- Exercise description: Copy out every entry that follows, without a single picture.

Records contained in a dataset
+ + +

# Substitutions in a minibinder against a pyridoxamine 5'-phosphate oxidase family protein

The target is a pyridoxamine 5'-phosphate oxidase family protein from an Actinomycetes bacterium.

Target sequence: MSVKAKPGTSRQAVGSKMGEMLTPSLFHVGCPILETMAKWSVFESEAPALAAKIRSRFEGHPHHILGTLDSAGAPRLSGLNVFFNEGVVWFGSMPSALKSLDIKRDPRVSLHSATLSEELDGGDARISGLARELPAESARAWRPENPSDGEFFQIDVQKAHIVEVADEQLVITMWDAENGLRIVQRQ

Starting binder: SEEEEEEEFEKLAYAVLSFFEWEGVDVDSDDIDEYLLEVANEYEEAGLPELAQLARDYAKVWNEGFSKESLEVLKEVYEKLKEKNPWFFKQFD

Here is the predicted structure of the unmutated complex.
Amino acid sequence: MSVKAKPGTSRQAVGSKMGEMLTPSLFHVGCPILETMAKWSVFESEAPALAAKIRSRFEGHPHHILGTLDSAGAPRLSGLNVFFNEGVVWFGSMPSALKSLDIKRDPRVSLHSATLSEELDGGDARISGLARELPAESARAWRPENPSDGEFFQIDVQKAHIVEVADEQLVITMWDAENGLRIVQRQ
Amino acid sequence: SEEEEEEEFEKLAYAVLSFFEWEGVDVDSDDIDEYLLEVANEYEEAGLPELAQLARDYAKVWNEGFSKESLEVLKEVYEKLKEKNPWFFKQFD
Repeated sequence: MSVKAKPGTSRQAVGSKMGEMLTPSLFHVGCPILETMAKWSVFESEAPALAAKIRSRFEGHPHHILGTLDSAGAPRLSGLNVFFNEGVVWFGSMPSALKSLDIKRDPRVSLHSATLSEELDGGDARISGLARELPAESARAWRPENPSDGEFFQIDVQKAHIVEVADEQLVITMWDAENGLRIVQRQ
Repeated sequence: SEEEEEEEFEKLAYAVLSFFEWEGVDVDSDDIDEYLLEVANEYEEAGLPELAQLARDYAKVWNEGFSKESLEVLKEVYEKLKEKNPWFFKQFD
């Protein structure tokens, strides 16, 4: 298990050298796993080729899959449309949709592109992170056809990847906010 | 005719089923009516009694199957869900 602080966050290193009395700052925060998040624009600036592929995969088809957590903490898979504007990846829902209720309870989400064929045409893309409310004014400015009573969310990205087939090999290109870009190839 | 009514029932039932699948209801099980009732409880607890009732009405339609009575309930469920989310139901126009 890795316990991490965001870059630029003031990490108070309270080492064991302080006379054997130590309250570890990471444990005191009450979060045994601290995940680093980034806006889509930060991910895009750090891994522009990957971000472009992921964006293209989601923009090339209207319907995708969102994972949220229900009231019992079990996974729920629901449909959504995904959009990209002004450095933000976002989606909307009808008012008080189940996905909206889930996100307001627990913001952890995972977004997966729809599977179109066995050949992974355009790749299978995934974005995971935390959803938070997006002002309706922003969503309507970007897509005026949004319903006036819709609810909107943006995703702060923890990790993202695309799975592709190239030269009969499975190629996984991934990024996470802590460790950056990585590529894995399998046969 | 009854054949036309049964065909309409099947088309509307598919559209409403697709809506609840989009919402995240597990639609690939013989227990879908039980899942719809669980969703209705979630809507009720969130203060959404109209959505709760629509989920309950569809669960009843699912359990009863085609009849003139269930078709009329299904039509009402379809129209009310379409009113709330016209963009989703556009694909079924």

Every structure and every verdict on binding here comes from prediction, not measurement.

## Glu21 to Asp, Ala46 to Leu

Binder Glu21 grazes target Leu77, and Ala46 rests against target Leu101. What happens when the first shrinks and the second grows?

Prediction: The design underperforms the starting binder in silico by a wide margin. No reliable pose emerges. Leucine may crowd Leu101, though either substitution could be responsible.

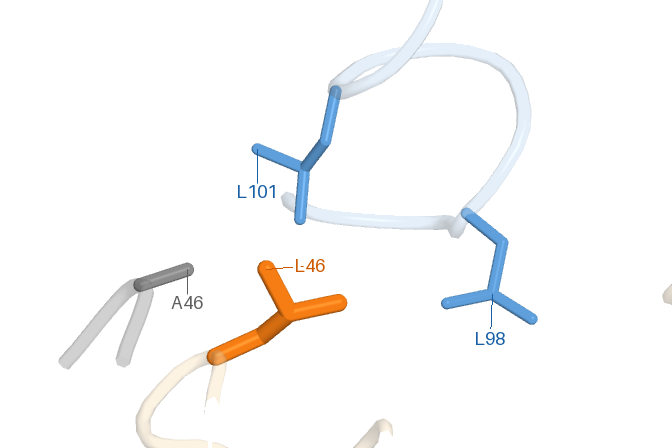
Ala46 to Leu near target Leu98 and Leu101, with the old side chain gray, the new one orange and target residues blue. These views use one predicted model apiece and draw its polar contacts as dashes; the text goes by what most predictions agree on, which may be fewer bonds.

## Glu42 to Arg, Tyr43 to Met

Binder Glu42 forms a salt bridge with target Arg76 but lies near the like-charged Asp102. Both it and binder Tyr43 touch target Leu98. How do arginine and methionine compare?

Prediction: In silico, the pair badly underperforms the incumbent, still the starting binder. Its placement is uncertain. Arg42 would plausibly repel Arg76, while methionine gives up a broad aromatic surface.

+ + +

- Finished task:
# Substitutions in a minibinder against a pyridoxamine 5'-phosphate oxidase family protein

The target is a pyridoxamine 5'-phosphate oxidase family protein from an Actinomycetes bacterium.

Target sequence: MSVKAKPGTSRQAVGSKMGEMLTPSLFHVGCPILETMAKWSVFESEAPALAAKIRSRFEGHPHHILGTLDSAGAPRLSGLNVFFNEGVVWFGSMPSALKSLDIKRDPRVSLHSATLSEELDGGDARISGLARELPAESARAWRPENPSDGEFFQIDVQKAHIVEVADEQLVITMWDAENGLRIVQRQ

Starting binder: SEEEEEEEFEKLAYAVLSFFEWEGVDVDSDDIDEYLLEVANEYEEAGLPELAQLARDYAKVWNEGFSKESLEVLKEVYEKLKEKNPWFFKQFD

Here is the predicted structure of the unmutated complex.
Amino acid sequence: MSVKAKPGTSRQAVGSKMGEMLTPSLFHVGCPILETMAKWSVFESEAPALAAKIRSRFEGHPHHILGTLDSAGAPRLSGLNVFFNEGVVWFGSMPSALKSLDIKRDPRVSLHSATLSEELDGGDARISGLARELPAESARAWRPENPSDGEFFQIDVQKAHIVEVADEQLVITMWDAENGLRIVQRQ
Amino acid sequence: SEEEEEEEFEKLAYAVLSFFEWEGVDVDSDDIDEYLLEVANEYEEAGLPELAQLARDYAKVWNEGFSKESLEVLKEVYEKLKEKNPWFFKQFD
Repeated sequence: MSVKAKPGTSRQAVGSKMGEMLTPSLFHVGCPILETMAKWSVFESEAPALAAKIRSRFEGHPHHILGTLDSAGAPRLSGLNVFFNEGVVWFGSMPSALKSLDIKRDPRVSLHSATLSEELDGGDARISGLARELPAESARAWRPENPSDGEFFQIDVQKAHIVEVADEQLVITMWDAENGLRIVQRQ
Repeated sequence: SEEEEEEEFEKLAYAVLSFFEWEGVDVDSDDIDEYLLEVANEYEEAGLPELAQLARDYAKVWNEGFSKESLEVLKEVYEKLKEKNPWFFKQFD
């Protein structure tokens, strides 16, 4: 298990050298796993080729899959449309949709592109992170056809990847906010 | 005719089923009516009694199957869900 602080966050290193009395700052925060998040624009600036592929995969088809957590903490898979504007990846829902209720309870989400064929045409893309409310004014400015009573969310990205087939090999290109870009190839 | 009514029932039932699948209801099980009732409880607890009732009405339609009575309930469920989310139901126009 890795316990991490965001870059630029003031990490108070309270080492064991302080006379054997130590309250570890990471444990005191009450979060045994601290995940680093980034806006889509930060991910895009750090891994522009990957971000472009992921964006293209989601923009090339209207319907995708969102994972949220229900009231019992079990996974729920629901449909959504995904959009990209002004450095933000976002989606909307009808008012008080189940996905909206889930996100307001627990913001952890995972977004997966729809599977179109066995050949992974355009790749299978995934974005995971935390959803938070997006002002309706922003969503309507970007897509005026949004319903006036819709609810909107943006995703702060923890990790993202695309799975592709190239030269009969499975190629996984991934990024996470802590460790950056990585590529894995399998046969 | 009854054949036309049964065909309409099947088309509307598919559209409403697709809506609840989009919402995240597990639609690939013989227990879908039980899942719809669980969703209705979630809507009720969130203060959404109209959505709760629509989920309950569809669960009843699912359990009863085609009849003139269930078709009329299904039509009402379809129209009310379409009113709330016209963009989703556009694909079924």

Every structure and every verdict on binding here comes from prediction, not measurement.

## Glu21 to Asp, Ala46 to Leu

Binder Glu21 grazes target Leu77, and Ala46 rests against target Leu101. What happens when the first shrinks and the second grows?

Prediction: The design underperforms the starting binder in silico by a wide margin. No reliable pose emerges. Leucine may crowd Leu101, though either substitution could be responsible.

Ala46 to Leu near target Leu98 and Leu101, with the old side chain gray, the new one orange and target residues blue. These views use one predicted model apiece and draw its polar contacts as dashes; the text goes by what most predictions agree on, which may be fewer bonds.

## Glu42 to Arg, Tyr43 to Met

Binder Glu42 forms a salt bridge with target Arg76 but lies near the like-charged Asp102. Both it and binder Tyr43 touch target Leu98. How do arginine and methionine compare?

Prediction: In silico, the pair badly underperforms the incumbent, still the starting binder. Its placement is uncertain. Arg42 would plausibly repel Arg76, while methionine gives up a broad aromatic surface.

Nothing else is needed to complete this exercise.